LITHIUM CONCENTRATIONS AND GEOCHEMISTRY OF PALEOZOIC AND MESOZOIC STRATA OF SOUTH ARKANSAS: IMPLICATIONS FOR SMACKOVER FORMATION BRINES

The Jurassic Smackover Formation is a petroleum producing formation that is part of an extensive Mesozoic sedimentary package within the Gulf of Mexico Basin. Recent attention has focused on the unique geochemistry and high lithium (>100 ppm) concentrations of Smackover brines, particularly in southern Arkansas. To understand the mechanism of lithium enrichment in these brines, we sampled 120 core and cutting samples from nine wells, representing formations deposited during the initial establishment of the basin—from the Eagle Mills Formation, a Late Triassic-aged terrigenous sandstone with abundant red beds, through the Late Cretaceous-aged units of the Nacatoch Formation. Further, we sampled nine archived core and cutting samples from underlying Paleozoic basement. The core locations represent a geographic range through the high lithium brine zone in southern Arkansas and include well sites near the updip limit of the Smackover (depth ~3900 ft) to the center of the zone with highest confirmed brine lithium concentrations (depth ~8500 ft). Here we present the results of whole rock and trace element geochemistry from these samples and provide solid phase geochemical context for historical and recent brine lithium concentration data.

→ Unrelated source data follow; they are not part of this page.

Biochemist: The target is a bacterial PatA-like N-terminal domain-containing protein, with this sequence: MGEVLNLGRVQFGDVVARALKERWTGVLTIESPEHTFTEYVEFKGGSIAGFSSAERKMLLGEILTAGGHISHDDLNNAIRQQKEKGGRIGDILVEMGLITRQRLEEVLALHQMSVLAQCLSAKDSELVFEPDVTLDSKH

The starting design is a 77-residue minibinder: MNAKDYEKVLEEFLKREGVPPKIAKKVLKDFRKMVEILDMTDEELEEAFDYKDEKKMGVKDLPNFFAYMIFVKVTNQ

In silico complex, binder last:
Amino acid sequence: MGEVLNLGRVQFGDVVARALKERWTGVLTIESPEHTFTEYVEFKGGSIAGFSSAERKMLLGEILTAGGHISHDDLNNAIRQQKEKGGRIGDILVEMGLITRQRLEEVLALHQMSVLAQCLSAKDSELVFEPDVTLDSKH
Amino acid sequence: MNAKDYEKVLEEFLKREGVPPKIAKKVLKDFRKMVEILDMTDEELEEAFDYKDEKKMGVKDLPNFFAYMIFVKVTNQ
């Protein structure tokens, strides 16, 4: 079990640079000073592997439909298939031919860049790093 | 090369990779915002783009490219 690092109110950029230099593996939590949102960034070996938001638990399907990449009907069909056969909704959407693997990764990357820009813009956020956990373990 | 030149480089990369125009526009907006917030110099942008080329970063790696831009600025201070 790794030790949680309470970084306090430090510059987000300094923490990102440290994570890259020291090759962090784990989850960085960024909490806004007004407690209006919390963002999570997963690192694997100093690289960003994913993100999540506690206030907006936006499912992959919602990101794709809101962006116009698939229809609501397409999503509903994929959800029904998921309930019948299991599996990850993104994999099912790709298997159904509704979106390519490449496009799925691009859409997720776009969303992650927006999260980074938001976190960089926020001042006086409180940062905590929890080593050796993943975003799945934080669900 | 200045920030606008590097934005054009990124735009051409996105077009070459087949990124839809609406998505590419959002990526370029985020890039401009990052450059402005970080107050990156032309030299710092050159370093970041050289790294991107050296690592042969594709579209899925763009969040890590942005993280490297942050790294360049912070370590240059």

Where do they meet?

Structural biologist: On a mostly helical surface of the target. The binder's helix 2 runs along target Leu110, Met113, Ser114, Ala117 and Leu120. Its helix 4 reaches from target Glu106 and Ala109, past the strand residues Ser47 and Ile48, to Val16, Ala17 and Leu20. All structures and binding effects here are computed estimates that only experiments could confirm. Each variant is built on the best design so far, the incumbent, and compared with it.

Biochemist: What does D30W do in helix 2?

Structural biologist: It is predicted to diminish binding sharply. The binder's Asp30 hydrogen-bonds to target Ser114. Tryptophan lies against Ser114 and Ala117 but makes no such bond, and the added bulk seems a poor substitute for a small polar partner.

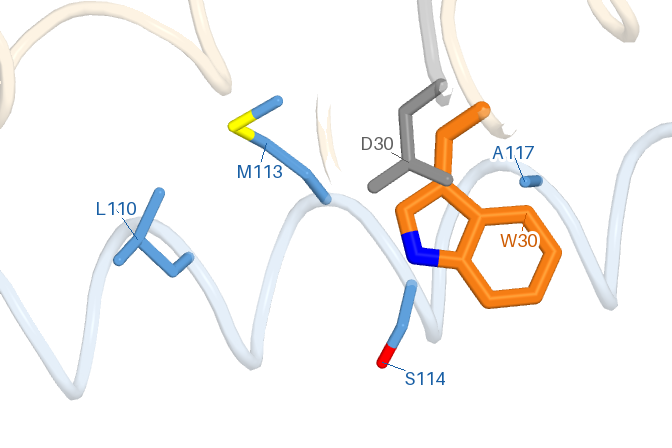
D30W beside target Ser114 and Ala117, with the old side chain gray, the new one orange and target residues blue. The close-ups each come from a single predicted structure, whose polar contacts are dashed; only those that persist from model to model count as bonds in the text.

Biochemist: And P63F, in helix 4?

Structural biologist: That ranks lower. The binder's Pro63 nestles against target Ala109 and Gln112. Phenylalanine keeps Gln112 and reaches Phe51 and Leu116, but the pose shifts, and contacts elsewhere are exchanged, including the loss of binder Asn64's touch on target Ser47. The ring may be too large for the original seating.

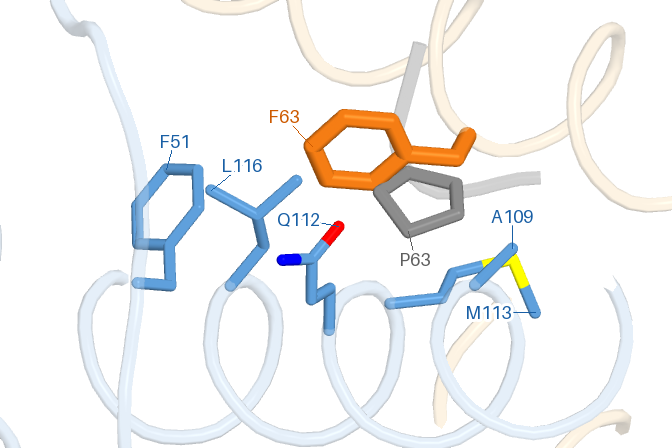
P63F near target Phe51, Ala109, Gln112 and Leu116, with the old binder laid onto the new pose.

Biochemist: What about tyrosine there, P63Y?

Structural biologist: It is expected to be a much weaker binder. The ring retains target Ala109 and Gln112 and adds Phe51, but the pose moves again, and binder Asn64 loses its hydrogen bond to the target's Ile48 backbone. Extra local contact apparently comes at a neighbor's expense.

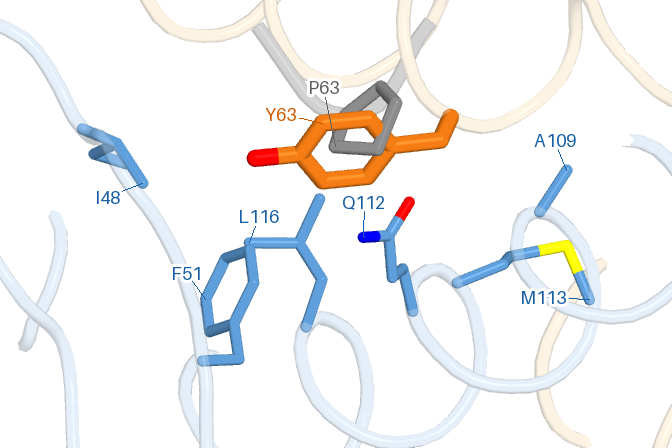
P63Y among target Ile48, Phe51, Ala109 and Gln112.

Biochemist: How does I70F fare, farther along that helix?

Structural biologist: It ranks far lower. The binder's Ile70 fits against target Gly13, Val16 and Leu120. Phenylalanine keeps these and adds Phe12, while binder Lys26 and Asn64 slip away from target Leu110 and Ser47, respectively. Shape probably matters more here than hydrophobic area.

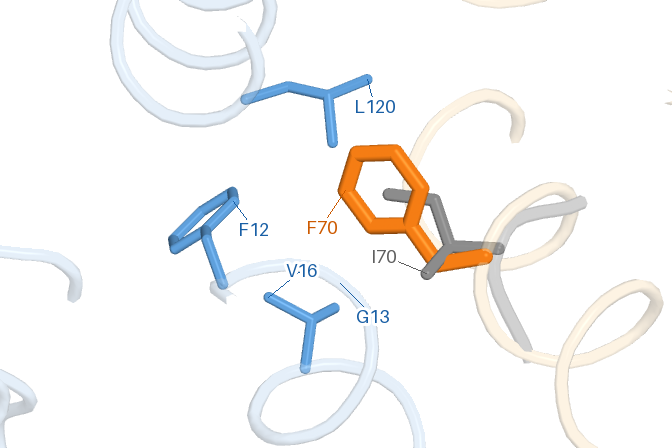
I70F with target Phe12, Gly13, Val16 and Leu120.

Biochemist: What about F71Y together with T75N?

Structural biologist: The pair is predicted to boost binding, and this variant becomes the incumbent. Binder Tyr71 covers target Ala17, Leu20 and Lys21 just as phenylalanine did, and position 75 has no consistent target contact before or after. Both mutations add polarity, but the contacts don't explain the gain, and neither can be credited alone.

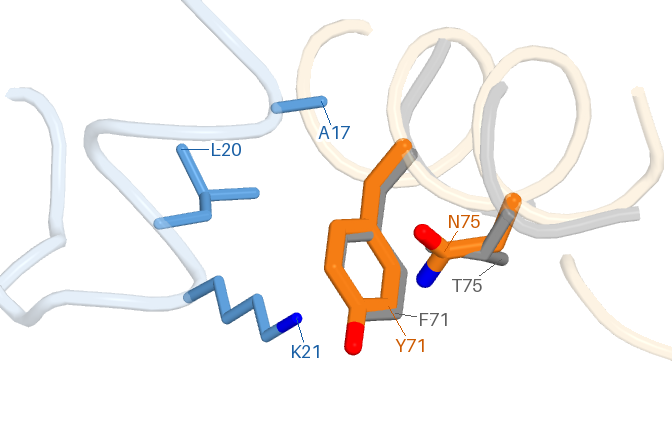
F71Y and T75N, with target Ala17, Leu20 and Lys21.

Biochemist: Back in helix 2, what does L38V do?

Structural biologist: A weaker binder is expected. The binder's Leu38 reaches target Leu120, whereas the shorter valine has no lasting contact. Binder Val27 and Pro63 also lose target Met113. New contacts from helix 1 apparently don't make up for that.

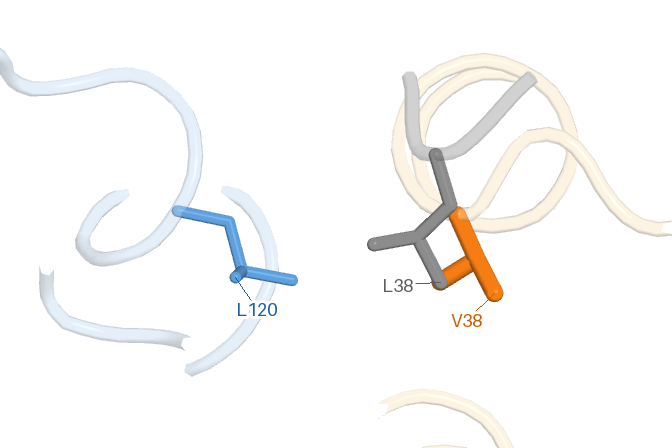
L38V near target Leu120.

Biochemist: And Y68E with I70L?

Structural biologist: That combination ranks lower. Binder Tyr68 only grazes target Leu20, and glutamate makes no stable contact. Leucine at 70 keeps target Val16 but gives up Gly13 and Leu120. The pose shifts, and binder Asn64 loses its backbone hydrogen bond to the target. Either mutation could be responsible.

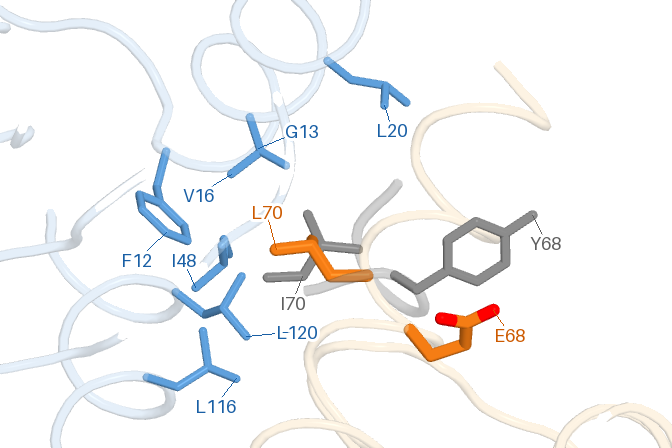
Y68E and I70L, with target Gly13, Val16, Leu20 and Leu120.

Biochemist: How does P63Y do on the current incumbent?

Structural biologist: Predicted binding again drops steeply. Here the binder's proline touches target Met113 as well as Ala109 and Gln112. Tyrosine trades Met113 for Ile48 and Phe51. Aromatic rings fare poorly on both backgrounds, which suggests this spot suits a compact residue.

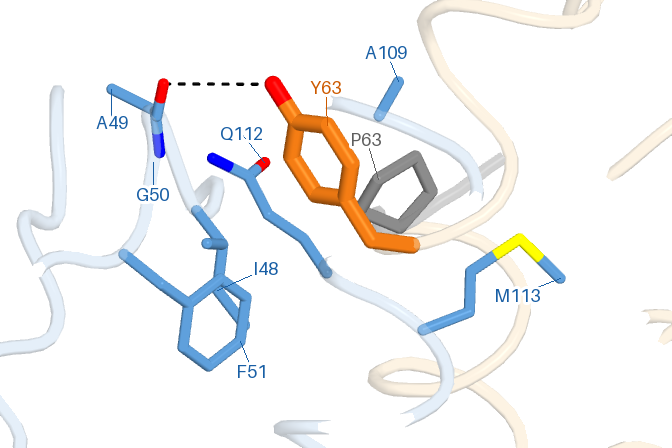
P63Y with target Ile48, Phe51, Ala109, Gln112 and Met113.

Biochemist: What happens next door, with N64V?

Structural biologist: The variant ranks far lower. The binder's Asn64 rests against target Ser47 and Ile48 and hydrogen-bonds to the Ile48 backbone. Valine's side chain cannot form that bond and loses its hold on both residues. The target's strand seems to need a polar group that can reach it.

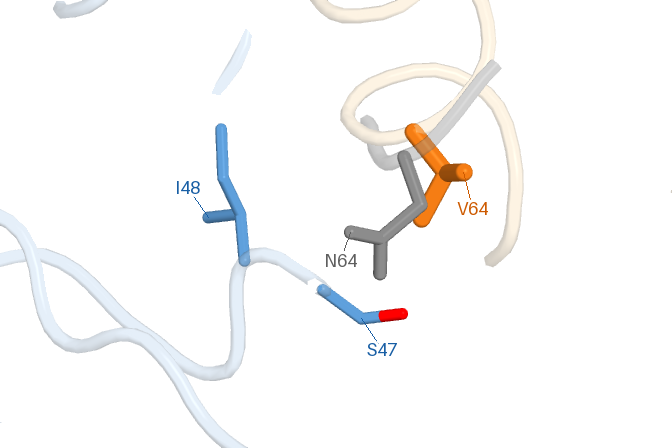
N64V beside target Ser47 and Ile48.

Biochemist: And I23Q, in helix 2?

Notably, the upper Smackover, a relatively pure oolitic carbonate, is lithium poor (<10 ppm). The highest lithium concentrations are found in the Eagle Mills Formation (150 ppm), ~5× average crustal abundance, and in the Buckner Formation (90 ppm), a red shale with abundant anhydrite that provides a permeability trap for the upper Smackover Formation. Broad regional consistencies between solid phase lithium and whole rock major element concentrations (e.g., Al, K, Si) provide clues to brine lithium sources. Furthermore, these geochemical relationships will be necessary for estimating the balance of lithium supplied from connate brines, with salinity derived from evaporation of paleoseawater, and lithium that was entrained during later stage alteration of siliciclastic sources.